---- DATA FOR ANALYSIS
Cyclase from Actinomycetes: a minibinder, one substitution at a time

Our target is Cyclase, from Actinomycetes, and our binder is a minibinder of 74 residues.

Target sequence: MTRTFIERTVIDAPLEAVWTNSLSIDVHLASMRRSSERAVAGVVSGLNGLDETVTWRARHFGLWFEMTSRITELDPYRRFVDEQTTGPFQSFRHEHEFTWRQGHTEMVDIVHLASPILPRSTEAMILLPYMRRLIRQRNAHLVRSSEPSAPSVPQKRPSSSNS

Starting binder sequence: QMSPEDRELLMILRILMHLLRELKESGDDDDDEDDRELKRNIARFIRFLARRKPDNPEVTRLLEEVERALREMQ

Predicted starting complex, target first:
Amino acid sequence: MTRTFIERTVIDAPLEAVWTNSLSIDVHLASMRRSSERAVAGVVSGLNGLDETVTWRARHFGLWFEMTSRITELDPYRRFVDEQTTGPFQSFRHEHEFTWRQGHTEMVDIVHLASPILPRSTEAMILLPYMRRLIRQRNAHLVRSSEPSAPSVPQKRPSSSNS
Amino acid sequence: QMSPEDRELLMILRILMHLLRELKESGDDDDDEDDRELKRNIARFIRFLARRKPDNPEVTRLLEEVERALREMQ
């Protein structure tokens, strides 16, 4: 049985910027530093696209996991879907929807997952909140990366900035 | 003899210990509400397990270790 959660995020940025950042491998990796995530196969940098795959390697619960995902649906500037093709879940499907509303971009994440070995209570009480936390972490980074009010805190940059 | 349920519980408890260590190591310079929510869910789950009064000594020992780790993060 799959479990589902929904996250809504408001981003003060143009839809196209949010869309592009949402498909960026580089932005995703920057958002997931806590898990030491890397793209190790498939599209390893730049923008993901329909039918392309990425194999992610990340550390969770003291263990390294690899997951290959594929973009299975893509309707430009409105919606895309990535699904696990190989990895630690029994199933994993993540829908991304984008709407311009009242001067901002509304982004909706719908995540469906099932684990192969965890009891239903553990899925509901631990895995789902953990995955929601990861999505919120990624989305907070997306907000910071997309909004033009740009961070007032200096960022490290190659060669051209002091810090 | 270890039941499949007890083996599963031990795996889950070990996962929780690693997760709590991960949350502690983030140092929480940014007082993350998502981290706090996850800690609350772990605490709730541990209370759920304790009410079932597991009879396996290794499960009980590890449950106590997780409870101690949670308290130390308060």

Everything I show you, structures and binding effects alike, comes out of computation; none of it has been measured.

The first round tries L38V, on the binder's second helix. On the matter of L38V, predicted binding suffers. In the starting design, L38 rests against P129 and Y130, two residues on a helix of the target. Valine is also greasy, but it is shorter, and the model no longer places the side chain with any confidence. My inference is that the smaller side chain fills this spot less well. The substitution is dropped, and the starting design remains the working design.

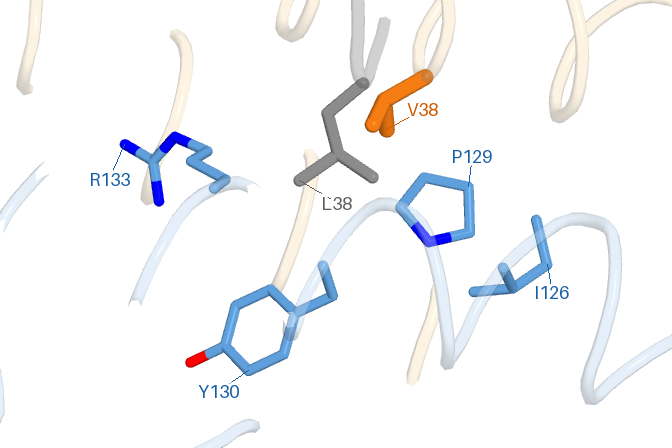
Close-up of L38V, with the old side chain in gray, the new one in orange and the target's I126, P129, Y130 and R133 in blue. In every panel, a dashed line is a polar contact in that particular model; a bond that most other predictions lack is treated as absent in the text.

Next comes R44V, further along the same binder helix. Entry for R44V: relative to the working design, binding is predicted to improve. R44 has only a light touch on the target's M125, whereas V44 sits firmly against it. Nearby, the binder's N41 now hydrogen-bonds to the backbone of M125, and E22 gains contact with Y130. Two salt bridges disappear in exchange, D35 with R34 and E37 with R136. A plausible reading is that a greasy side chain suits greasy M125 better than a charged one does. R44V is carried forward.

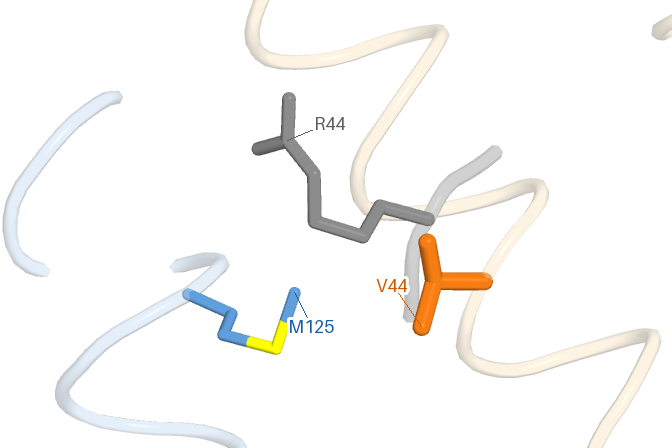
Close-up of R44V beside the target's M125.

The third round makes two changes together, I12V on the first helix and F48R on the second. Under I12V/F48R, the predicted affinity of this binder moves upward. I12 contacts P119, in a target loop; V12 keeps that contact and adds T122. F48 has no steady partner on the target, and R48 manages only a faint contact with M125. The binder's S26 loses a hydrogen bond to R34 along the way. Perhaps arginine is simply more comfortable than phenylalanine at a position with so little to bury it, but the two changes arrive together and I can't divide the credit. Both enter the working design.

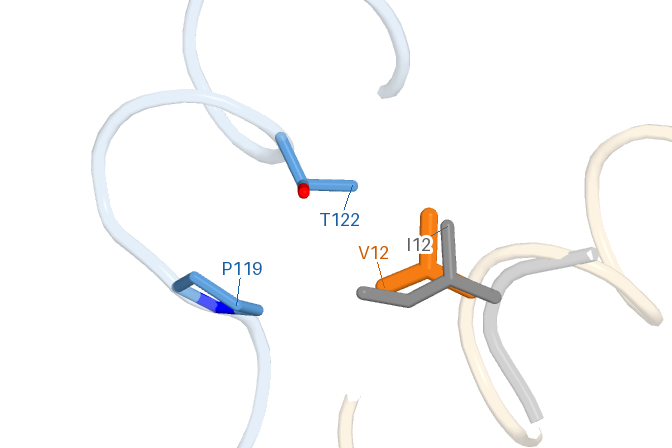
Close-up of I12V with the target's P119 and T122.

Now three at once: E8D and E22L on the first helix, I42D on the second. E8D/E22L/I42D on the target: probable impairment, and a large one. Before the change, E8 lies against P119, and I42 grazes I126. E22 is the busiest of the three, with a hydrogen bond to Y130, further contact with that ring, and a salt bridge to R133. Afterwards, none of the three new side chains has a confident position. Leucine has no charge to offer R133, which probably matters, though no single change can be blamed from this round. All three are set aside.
--------
TO DO: Which lines in the records contain the word "Actinomycetes"? Copy each one.

OUTPUT FOR THIS TASK:
Cyclase from Actinomycetes: a minibinder, one substitution at a time
Our target is Cyclase, from Actinomycetes, and our binder is a minibinder of 74 residues.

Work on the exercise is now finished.